To get these figures, teams must track key performance indicators (KPIs) related to business outcomes. Below are some industry-specific KPIs related to AI initiatives:
Customer service
- First contact resolution rate – how fast AI resolves issues on the first contact
- Cost per interaction – cost savings from automating customer inquiries
Manufacturing
- Downtime reduction – how AI-driven maintenance minimizes machine downtime
- Production efficiency – how much AI helps increase output and reduce waste
Retail
- Sales conversion rate – increase in sales due to AI-driven personalized recommendations
- Inventory turnover – AI’s accuracy in predicting demand
Finance
- Fraud detection accuracy – how effective AI detects real-time fraudulent transactions
- Operational efficiency – how AI-automated processes lower operational costs
Healthcare/Pharma
- Diagnosis speed and accuracy – improvement in diagnostic speed and accuracy with AI
- Drug development time – reduction in time-to-market for new drugs through AI-driven R&D
Insurance
- Claims processing time – how fast AI speeds up claims approvals
- Risk assessment accuracy – how AI improves underwriting decisions and pricing accuracy
Monitoring progress monthly or quarterly can help verify if AI functions as planned. Although rapid deployment initiatives (e.g., fraud detection) may benefit more from frequent tracking—weekly, daily, or even in real-time—to allow for immediate adjustments.

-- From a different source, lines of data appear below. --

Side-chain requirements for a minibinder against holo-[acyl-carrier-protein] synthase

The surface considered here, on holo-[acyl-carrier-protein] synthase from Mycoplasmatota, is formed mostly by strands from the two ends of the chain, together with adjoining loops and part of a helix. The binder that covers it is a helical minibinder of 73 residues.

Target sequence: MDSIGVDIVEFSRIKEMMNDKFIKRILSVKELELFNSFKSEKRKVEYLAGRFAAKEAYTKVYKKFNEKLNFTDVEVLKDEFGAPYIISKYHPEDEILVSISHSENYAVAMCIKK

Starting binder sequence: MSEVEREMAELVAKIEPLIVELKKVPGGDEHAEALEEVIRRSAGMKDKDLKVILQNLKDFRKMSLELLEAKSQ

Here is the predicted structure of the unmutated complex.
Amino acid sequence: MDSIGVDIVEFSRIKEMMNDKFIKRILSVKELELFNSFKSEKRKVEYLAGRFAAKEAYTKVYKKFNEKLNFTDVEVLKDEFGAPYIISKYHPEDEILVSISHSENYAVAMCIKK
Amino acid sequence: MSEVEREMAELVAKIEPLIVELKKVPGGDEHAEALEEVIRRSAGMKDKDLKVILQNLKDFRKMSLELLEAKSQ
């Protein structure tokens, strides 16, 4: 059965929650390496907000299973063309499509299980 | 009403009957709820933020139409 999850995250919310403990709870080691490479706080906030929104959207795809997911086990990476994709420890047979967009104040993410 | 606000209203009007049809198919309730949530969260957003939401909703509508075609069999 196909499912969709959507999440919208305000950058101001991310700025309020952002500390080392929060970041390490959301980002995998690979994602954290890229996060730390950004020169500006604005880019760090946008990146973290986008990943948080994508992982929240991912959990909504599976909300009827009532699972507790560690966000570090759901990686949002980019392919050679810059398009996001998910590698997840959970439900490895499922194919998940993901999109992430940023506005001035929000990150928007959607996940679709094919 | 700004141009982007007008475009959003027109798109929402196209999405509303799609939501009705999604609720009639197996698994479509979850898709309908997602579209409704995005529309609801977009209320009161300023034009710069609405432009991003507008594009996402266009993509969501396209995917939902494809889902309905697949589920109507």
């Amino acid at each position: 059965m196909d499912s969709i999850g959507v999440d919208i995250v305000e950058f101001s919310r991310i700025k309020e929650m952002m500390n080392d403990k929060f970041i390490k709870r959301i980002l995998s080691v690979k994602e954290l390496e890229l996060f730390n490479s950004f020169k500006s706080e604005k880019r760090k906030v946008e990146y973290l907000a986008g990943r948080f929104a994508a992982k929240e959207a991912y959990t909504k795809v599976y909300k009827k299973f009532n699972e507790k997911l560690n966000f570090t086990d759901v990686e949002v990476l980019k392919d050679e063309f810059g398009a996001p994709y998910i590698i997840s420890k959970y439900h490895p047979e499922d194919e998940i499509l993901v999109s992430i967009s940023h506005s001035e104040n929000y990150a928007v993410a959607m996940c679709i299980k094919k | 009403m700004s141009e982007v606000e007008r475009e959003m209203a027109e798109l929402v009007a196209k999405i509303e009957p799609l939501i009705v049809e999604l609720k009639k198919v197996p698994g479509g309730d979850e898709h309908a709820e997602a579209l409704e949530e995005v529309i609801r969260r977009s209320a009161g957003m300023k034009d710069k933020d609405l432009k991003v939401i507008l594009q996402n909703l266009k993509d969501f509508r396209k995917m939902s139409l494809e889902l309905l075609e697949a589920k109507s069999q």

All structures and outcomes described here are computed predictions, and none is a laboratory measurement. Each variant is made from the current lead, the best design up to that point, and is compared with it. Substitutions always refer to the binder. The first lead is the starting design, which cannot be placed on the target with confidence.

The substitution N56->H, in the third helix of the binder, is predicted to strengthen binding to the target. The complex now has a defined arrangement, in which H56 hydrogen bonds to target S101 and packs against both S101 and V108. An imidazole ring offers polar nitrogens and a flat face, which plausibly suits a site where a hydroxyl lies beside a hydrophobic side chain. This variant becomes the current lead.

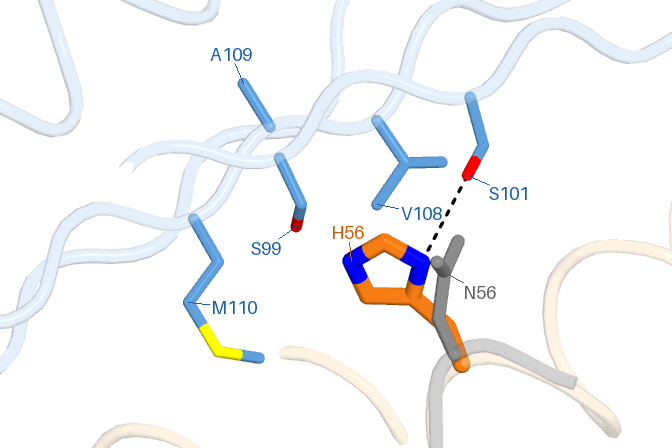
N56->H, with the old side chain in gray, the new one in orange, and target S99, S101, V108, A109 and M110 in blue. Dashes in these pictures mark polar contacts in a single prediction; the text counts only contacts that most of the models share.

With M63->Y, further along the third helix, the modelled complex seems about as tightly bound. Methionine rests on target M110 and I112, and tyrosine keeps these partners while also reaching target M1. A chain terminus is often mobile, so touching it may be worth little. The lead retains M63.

Optimize Your Data Strategy for AI Success
The right approach to AI and ML capabilities ensures a worthwhile investment. Set a clear AI vision, evaluate AI readiness, choose high-impact use cases, outline a roadmap, and track ROI to maximize AI’s business value.
Business leaders can leverage data science with Infoverity’s expertise to successfully implement these strategies and drive meaningful results.
Conduct a data readiness audit today or identify high-impact AI use cases with Infoverity’s AI Strategy & ROI services.
FAQ – AI Strategy
What causes AI initiatives to fail, and how can businesses avoid this?
AI initiatives often fail due to maturity gaps, including unclear business goals, poor data quality, and misaligned stakeholder expectations. To overcome these challenges, businesses must focus on setting a clear vision tied to measurable outcomes, building data readiness, and piloting high-impact use cases to validate potential. LLMs, with their ability to process vast datasets and generate actionable insights, can help reduce inefficiencies and accelerate deployment success when built on clean and centralized data.
How can organizations ensure their AI projects deliver measurable ROI?
To achieve measurable ROI, businesses must track KPIs linked to their objectives. In customer service, AI tools like chatbots reduce costs and improve efficiency. In retail, LLMs drive personalized recommendations to boost sales and engagement. In finance, LLMs enhance fraud detection and transactional accuracy, increasing trust. Strategically integrating LLMs delivers tangible benefits, such as efficiency gains, cost savings, and better customer experiences.
How does data readiness impact the success of AI initiatives?
For LLMs to function effectively, they require high-quality, standardized, and accessible data. Data silos and inconsistencies can lead to inaccurate insights and inefficient workflows. Utilizing frameworks like Enterprise Data Warehouses (EDW) provides a centralized data repository, ensuring LLMs are trained on reliable information and delivering optimal results. Without proper data readiness, AI outputs may fail to align with business goals, undermining ROI.
Why is a roadmap crucial for scaling AI projects?
A roadmap helps manage risks, prioritize resources, and ensure systematic scaling of AI initiatives. For LLMs, a roadmap identifies where they can be applied, such as streamlining customer queries, optimizing research workflows, or automating content generation. It also ensures the collaboration between departments and alignment of AI efforts with organizational goals, all while keeping implementation phases on track.